The atmosphere inside the Tennis Club was reminiscent of an alternative nightclub. Against the backdrop of a film by Willy Vanderperre specially produced for the occasion and projected on a massive screen, the young Dior men stepped out under a red light to a track by Nitzer Ebb, on a skatepark runway – but constructed in a classic Versailles parquet, it should go without saying. Like a party with an unconventional vibe held in a Parisian apartment. Kris Van Assche’s entire collection for winter 2016-2017 was in this same vein of hybridization between two worlds: the sartorial tradition of Dior Homme jolted by a young, urban, very contemporary style.
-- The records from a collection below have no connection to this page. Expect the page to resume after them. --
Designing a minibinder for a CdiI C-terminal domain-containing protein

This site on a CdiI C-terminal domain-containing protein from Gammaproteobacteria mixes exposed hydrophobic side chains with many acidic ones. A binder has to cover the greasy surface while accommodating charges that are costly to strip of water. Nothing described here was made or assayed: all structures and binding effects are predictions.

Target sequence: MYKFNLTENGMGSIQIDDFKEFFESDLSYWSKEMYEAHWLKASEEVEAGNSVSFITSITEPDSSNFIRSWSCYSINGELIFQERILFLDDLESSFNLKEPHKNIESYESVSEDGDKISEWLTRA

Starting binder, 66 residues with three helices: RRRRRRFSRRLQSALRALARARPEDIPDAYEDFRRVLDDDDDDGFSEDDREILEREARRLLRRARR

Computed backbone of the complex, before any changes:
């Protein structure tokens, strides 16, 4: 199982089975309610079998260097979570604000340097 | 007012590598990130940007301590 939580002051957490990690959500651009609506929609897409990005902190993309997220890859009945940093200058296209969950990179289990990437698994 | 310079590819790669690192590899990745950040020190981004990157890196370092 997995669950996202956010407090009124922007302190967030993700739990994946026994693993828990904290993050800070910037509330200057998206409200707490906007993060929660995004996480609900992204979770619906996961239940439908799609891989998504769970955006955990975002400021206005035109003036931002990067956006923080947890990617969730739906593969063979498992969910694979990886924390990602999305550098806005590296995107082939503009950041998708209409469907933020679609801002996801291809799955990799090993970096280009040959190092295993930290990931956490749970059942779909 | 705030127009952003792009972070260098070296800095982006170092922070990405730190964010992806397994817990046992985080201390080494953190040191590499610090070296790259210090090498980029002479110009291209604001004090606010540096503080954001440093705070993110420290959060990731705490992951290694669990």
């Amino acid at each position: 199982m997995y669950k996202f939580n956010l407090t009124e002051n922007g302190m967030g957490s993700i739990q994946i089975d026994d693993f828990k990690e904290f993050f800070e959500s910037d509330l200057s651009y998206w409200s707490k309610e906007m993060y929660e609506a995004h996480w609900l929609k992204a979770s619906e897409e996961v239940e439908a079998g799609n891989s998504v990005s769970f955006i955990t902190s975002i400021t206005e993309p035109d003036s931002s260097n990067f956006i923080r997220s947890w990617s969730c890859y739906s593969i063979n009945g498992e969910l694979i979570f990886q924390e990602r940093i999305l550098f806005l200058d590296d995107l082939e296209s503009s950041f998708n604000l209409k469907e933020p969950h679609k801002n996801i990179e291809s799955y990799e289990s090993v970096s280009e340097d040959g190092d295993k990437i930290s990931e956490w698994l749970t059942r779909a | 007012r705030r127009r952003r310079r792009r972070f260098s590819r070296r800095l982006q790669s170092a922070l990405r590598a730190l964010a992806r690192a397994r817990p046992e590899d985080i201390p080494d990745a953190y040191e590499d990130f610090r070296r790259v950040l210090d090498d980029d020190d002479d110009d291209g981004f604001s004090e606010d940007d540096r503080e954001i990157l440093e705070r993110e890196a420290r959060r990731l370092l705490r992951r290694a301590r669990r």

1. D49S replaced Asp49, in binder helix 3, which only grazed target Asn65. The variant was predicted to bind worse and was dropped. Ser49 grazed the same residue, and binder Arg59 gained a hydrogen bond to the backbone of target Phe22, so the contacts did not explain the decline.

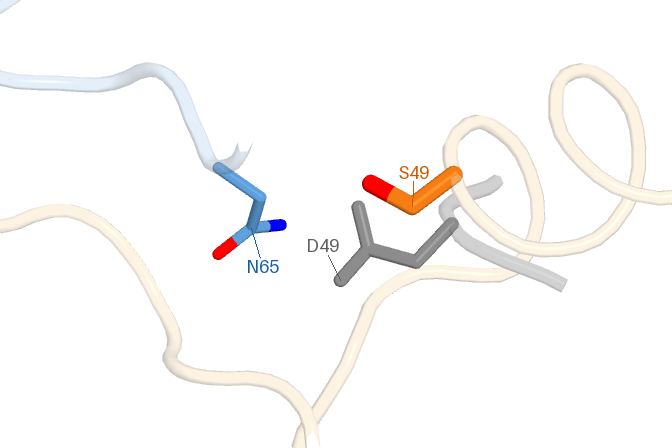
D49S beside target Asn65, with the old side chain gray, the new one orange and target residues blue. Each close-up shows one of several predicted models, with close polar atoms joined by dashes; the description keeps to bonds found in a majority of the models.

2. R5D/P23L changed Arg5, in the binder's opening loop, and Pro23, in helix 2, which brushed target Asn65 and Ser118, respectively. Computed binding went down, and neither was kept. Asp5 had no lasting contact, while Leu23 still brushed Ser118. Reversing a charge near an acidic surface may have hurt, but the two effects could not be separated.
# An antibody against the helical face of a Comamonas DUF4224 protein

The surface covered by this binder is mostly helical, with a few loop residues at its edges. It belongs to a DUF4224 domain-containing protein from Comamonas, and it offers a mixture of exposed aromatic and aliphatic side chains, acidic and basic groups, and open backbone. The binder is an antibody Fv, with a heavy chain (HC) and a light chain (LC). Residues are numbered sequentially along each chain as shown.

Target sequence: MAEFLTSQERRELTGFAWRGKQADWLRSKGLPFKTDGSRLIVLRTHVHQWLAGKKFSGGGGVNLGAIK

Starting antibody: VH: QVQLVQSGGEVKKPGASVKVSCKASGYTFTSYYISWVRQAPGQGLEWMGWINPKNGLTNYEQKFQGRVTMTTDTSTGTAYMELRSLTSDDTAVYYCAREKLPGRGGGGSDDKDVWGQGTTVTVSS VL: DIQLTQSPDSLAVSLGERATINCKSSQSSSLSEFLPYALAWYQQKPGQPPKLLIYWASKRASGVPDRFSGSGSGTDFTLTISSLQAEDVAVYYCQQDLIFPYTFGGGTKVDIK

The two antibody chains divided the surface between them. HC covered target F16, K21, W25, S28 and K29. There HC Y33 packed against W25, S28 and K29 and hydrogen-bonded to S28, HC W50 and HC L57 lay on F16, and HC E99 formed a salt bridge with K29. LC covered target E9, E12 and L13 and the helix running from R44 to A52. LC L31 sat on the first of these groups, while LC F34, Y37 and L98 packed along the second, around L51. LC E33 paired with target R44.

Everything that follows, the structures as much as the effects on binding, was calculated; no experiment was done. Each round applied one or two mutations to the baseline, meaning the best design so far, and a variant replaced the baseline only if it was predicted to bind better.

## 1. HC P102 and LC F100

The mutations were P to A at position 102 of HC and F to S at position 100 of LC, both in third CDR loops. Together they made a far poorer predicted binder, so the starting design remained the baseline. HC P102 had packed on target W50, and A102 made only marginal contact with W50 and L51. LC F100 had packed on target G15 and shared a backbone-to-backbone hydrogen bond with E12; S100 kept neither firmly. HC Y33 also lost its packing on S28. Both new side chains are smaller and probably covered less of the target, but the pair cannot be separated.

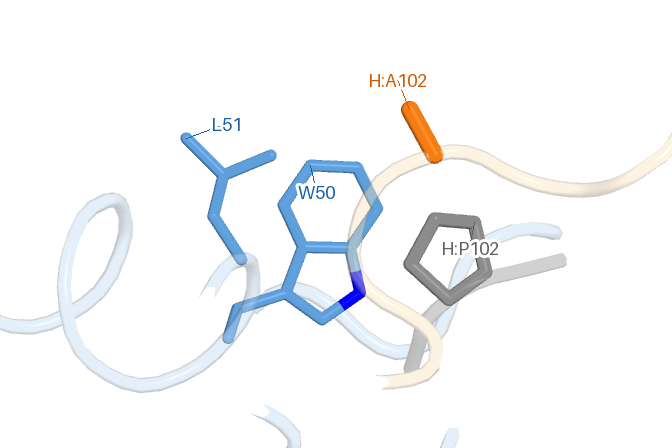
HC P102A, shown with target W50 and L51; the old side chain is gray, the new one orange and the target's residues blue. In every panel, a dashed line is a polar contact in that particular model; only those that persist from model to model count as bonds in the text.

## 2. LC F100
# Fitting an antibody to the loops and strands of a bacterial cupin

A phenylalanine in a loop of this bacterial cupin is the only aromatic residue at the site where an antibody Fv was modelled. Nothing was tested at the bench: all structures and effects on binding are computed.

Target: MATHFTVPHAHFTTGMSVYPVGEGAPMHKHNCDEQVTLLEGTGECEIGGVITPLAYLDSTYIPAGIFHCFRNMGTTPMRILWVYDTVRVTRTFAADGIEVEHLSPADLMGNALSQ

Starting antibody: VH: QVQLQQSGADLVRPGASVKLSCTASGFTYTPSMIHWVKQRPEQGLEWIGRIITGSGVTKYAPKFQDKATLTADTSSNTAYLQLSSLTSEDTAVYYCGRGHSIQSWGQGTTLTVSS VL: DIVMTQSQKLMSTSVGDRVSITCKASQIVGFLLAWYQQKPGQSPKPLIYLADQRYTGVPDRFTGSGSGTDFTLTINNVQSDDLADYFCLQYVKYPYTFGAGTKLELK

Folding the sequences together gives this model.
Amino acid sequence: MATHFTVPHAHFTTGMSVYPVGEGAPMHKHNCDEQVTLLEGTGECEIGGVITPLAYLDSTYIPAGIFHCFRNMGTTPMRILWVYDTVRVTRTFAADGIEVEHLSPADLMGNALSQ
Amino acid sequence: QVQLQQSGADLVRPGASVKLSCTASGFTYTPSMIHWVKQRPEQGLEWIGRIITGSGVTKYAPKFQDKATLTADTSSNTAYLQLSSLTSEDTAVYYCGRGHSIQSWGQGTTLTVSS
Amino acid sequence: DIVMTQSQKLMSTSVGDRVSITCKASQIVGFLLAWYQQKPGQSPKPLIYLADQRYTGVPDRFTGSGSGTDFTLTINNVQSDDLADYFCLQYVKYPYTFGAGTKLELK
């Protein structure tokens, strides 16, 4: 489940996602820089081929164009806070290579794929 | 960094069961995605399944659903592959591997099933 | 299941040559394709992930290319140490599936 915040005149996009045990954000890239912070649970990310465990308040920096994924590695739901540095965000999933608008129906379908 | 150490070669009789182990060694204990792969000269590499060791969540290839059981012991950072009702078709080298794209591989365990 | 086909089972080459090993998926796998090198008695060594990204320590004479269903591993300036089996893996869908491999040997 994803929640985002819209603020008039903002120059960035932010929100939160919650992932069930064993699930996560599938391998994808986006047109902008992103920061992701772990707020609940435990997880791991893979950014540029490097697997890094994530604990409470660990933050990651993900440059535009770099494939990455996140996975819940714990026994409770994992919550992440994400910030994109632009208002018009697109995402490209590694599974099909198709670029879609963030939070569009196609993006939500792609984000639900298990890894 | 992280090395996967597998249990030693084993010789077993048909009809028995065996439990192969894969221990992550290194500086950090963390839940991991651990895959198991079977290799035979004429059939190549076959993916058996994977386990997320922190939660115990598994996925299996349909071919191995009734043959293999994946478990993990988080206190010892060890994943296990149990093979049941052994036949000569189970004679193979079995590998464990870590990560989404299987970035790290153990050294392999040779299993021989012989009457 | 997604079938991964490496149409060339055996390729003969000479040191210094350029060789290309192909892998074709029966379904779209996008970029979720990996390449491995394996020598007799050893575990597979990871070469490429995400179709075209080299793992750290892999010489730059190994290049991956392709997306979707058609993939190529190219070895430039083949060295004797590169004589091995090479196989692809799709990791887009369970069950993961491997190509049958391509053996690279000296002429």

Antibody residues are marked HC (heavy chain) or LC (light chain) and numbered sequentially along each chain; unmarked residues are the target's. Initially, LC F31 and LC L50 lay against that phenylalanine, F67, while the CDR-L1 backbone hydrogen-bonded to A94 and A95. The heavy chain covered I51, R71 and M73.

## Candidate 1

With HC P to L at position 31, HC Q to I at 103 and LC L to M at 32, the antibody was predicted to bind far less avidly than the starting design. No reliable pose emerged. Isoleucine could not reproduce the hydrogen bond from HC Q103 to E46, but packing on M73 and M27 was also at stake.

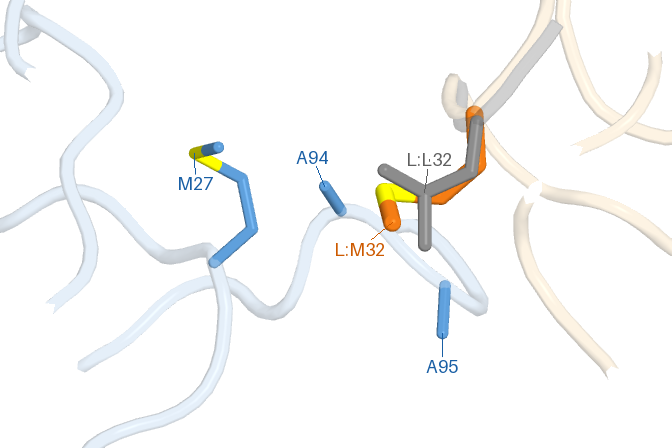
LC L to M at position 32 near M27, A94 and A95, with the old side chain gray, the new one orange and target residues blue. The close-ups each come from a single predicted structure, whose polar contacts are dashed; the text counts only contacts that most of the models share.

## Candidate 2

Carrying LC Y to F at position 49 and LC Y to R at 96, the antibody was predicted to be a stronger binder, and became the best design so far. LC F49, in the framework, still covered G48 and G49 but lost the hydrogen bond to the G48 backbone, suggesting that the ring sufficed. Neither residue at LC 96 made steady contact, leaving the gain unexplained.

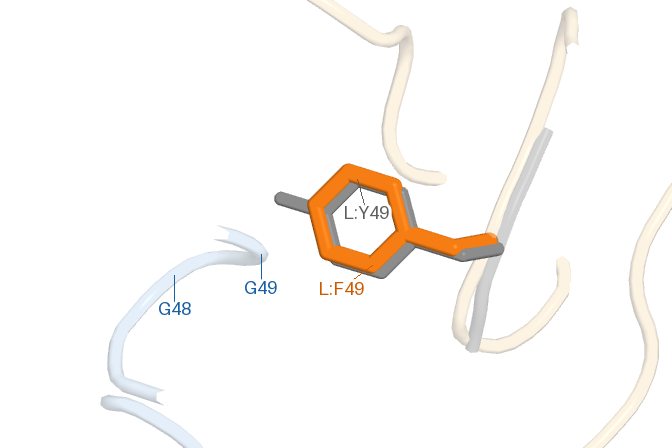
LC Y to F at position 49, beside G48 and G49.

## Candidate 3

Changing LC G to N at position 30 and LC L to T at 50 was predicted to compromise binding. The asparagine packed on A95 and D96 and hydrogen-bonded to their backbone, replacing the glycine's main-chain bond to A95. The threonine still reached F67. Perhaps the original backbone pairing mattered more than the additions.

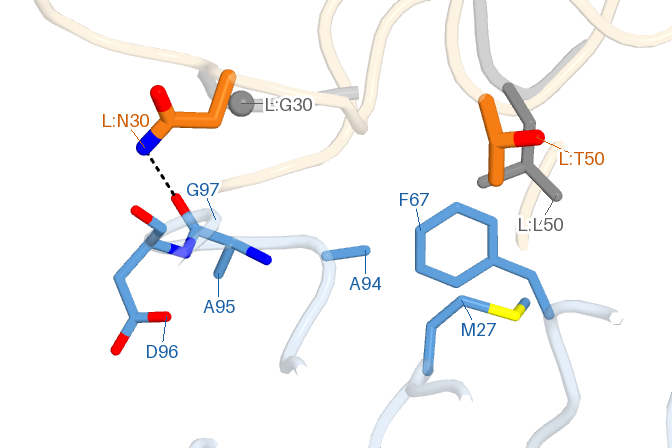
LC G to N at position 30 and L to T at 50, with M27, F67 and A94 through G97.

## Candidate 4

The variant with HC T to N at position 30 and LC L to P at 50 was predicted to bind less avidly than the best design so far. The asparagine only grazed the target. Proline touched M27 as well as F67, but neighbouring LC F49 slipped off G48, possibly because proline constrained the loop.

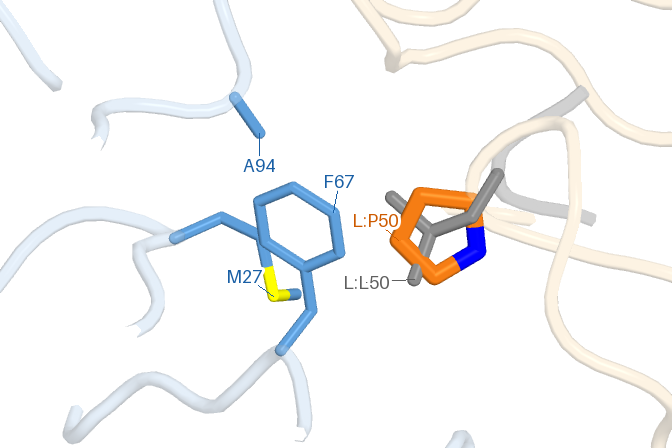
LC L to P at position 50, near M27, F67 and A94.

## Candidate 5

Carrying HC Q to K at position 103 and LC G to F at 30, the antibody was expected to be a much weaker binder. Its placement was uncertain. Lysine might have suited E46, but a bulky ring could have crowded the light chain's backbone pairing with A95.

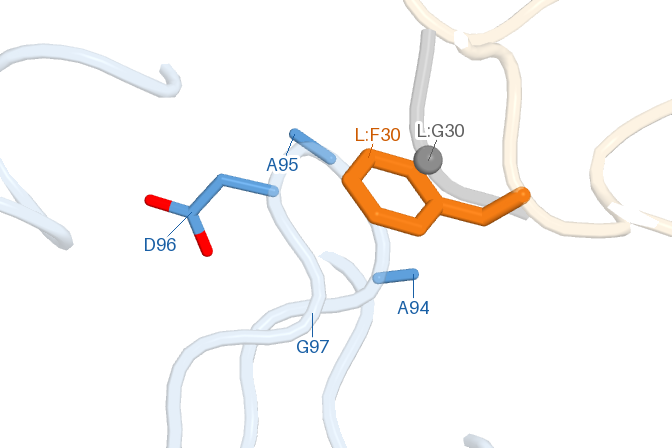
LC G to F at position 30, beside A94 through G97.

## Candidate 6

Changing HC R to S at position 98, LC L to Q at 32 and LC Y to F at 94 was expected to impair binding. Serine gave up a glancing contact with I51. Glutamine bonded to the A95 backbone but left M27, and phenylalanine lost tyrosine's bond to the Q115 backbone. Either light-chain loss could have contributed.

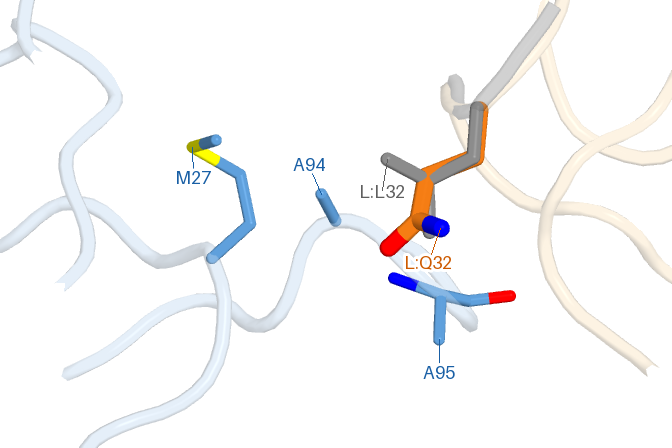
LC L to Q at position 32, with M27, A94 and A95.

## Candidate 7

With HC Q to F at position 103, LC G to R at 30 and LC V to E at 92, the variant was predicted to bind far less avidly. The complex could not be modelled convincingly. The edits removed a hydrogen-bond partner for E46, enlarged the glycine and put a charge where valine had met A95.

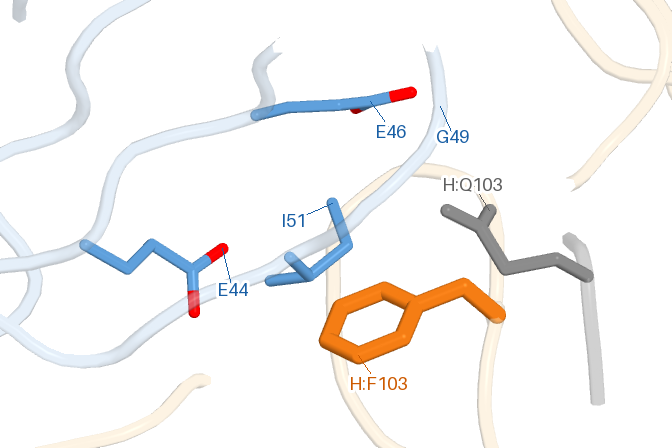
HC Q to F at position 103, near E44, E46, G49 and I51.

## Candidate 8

Reinvented, reworked and repurposed, the most formal items of the male wardrobe melt into an urban style that looks to sportswear for its vocabulary and the street for its codes. Suit jackets are cut in leather, quilted coats have a puffer air, the two-tone stripes that traditionally edge polo shirt sleeves have made their way to shirts and jackets. They represent a new kind of Dior man, striding out with cap-topped heads, young urbanites rocking a skater style, but with a edgy embrace of tailoring. They pair jogging pants with a formal jacket and wear overshirts under their suits; workwear-inspired patch-pocket jackets come in cashmere, parkas in pony skin. They mix everything with tartan coats or Fair Isle knits, jeans with frayed embroideries or painted with gray brushstrokes, jackets embellished with chains or floral motif padded jackets, giving a nod to one of Christian Dior’s favorite inspirations.
“Thecollection takes elements from the past and places them in the present to reflect on the way in which we live today. It’s a time for a contemporary generation”, explains Kris Van Assche.